About this task » From the records below, please return each line that holds the word "sequences".

Data shown »
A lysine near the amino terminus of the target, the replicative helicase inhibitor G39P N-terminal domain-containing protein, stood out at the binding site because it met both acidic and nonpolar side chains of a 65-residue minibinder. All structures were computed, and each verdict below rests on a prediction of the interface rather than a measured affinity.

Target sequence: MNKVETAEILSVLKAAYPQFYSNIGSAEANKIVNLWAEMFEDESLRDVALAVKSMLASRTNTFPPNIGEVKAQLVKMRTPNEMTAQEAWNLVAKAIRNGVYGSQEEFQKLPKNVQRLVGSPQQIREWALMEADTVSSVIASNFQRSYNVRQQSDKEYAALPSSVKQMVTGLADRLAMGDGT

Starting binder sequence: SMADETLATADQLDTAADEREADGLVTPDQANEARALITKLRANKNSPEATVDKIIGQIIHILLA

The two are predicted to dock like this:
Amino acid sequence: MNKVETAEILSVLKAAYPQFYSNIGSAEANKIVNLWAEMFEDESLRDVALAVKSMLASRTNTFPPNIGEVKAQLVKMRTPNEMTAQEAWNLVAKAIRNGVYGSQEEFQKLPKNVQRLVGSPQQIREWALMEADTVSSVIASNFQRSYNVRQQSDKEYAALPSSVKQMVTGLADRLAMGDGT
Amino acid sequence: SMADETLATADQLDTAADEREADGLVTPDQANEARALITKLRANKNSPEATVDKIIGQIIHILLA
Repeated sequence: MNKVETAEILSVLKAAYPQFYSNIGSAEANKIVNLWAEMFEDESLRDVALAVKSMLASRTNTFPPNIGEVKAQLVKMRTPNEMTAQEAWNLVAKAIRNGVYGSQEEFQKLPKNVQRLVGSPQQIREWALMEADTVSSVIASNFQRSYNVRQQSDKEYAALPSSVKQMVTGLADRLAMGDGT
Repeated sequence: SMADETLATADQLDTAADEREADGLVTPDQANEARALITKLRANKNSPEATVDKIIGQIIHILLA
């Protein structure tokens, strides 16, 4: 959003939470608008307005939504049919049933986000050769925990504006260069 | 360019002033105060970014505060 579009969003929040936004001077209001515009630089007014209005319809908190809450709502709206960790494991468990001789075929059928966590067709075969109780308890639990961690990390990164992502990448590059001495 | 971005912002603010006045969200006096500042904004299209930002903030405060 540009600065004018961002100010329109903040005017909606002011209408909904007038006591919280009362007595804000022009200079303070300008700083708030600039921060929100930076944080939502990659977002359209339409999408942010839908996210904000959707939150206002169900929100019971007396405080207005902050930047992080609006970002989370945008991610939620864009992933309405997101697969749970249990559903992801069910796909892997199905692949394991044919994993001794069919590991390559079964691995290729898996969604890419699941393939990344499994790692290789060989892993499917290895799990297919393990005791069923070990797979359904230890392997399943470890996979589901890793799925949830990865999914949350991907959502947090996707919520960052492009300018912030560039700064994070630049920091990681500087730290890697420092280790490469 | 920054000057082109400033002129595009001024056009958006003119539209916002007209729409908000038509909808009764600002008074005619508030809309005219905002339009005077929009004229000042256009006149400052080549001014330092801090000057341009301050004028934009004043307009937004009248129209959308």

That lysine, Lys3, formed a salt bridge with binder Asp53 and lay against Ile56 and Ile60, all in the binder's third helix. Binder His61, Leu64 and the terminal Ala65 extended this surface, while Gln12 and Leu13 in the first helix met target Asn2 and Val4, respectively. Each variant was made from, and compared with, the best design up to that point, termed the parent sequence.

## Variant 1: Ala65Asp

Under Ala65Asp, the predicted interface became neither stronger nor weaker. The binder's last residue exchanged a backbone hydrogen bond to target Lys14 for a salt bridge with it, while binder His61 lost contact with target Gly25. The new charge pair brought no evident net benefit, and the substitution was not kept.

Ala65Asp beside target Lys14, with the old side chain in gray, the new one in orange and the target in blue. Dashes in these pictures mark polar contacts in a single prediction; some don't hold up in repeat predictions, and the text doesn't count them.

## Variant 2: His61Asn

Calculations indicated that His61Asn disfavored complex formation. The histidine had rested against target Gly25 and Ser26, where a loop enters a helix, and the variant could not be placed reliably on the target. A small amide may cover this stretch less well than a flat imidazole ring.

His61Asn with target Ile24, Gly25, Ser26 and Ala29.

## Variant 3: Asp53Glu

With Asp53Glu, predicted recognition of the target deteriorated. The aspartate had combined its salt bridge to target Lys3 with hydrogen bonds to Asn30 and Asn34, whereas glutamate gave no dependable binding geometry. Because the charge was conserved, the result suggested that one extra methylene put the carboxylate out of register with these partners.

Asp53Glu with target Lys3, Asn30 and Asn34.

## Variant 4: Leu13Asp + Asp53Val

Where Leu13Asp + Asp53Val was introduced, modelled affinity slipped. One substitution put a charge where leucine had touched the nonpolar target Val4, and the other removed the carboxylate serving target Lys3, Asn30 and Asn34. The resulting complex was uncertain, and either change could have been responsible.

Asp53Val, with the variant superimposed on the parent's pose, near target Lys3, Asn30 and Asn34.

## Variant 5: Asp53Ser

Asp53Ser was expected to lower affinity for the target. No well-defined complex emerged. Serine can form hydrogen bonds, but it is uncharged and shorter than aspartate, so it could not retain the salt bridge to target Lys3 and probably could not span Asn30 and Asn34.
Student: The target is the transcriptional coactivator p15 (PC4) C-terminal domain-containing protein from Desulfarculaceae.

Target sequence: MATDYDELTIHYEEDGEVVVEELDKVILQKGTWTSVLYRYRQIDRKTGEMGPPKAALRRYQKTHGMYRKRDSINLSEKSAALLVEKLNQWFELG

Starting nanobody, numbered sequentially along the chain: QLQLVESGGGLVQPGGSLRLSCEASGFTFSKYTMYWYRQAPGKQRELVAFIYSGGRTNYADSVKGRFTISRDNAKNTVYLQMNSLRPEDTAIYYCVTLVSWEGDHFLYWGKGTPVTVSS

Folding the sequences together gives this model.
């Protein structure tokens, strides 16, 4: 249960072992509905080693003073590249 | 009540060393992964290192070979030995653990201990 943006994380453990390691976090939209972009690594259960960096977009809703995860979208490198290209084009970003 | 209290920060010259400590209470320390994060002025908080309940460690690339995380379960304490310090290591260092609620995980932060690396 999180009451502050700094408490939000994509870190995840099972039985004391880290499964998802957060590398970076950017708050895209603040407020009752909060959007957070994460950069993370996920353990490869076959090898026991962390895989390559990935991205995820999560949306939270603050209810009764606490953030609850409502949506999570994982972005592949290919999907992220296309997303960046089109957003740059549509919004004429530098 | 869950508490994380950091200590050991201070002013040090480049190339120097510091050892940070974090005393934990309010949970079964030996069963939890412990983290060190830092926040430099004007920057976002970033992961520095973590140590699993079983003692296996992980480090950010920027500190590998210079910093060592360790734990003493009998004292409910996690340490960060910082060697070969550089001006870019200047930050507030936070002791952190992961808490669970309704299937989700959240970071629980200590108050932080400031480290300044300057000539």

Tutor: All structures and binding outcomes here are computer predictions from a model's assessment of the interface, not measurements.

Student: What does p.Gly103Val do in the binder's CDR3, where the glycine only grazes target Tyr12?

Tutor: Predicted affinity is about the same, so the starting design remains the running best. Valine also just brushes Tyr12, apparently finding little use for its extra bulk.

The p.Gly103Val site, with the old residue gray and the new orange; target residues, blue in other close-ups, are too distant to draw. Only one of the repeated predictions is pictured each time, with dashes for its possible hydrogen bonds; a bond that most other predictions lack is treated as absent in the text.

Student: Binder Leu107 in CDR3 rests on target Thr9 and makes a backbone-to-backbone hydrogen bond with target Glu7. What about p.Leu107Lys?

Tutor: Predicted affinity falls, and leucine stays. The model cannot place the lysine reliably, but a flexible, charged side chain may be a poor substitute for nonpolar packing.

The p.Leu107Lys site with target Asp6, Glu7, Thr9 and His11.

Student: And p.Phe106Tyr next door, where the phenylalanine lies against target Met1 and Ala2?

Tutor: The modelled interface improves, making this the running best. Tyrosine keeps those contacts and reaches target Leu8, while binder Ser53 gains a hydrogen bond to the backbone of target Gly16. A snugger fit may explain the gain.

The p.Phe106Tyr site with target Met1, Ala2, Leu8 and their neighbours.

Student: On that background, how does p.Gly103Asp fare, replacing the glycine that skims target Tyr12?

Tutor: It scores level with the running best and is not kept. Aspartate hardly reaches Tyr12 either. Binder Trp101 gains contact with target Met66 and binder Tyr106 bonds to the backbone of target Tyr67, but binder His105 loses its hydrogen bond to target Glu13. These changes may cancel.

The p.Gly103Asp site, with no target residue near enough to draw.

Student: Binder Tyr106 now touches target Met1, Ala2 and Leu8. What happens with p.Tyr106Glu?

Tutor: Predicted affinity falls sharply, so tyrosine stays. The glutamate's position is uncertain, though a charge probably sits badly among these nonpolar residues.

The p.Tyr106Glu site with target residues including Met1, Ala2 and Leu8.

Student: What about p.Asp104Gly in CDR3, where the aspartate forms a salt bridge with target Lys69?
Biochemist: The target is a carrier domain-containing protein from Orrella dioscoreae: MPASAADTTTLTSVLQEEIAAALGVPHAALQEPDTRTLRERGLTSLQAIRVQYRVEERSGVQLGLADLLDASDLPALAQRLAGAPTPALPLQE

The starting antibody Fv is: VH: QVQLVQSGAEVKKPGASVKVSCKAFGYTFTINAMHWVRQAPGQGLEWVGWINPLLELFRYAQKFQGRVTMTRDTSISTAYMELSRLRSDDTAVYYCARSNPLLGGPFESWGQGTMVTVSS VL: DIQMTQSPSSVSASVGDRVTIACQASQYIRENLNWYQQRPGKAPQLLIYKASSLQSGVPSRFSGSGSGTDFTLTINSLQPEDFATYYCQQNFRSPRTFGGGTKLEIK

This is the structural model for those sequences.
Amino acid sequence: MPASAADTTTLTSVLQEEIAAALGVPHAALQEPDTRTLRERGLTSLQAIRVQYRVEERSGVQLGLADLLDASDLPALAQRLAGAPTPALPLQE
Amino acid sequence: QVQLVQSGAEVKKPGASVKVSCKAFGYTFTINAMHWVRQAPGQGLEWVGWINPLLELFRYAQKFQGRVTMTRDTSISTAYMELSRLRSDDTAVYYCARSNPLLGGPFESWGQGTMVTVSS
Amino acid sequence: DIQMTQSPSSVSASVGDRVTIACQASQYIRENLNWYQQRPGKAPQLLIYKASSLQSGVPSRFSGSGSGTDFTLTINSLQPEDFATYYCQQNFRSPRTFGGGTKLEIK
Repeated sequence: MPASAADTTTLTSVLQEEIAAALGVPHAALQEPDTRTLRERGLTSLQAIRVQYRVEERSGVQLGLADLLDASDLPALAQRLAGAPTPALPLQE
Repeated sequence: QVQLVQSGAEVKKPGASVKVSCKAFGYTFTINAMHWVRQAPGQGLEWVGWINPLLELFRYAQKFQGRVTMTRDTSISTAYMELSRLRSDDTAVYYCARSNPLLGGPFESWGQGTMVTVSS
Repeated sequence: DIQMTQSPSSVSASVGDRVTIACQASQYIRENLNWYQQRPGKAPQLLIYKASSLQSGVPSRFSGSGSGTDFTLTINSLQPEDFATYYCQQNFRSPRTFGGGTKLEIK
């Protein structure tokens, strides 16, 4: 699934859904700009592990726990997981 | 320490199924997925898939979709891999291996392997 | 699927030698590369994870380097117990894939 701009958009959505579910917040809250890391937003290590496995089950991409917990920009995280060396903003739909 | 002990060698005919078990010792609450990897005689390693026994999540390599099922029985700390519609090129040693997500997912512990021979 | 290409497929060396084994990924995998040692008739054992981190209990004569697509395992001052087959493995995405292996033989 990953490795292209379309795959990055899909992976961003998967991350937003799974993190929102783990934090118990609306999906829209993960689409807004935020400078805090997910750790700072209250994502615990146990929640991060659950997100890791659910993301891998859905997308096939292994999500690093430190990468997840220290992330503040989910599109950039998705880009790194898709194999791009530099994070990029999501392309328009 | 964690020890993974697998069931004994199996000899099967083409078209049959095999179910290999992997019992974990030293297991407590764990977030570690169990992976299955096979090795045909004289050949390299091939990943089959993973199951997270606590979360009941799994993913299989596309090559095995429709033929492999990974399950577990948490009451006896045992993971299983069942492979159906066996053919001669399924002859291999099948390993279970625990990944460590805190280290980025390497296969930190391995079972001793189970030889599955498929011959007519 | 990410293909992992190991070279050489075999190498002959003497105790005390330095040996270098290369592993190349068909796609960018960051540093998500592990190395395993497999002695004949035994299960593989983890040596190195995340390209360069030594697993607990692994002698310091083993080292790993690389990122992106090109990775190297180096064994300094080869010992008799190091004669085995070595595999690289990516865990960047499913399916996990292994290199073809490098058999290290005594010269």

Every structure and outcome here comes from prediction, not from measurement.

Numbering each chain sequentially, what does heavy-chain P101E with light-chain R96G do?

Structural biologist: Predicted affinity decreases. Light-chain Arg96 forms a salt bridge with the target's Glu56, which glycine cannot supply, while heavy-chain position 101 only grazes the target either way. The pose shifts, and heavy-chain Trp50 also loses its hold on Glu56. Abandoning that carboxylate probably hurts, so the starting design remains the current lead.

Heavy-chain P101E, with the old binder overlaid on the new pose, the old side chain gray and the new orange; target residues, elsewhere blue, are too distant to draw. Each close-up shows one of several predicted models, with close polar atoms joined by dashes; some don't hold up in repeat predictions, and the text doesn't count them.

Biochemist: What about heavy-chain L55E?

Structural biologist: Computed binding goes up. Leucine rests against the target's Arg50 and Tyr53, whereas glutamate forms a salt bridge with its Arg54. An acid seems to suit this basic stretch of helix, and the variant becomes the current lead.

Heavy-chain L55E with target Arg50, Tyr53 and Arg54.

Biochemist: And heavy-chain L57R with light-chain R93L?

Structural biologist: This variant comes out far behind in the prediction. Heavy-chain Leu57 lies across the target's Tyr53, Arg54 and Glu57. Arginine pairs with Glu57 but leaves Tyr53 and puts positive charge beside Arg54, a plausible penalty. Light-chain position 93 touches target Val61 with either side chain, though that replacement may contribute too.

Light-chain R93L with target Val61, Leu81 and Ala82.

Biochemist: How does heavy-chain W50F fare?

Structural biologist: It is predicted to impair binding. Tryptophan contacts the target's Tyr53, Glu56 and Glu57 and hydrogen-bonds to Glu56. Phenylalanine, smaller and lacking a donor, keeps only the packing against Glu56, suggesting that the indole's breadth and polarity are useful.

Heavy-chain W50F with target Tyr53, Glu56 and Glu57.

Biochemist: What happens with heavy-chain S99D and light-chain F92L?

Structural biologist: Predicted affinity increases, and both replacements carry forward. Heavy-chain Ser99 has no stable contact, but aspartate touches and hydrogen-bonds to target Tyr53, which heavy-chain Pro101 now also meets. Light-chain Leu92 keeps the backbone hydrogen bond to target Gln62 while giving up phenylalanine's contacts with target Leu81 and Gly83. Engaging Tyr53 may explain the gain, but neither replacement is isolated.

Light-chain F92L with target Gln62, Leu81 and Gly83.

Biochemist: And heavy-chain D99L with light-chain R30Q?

Answer space »
Folding the sequences together gives this model.
This is the structural model for those sequences.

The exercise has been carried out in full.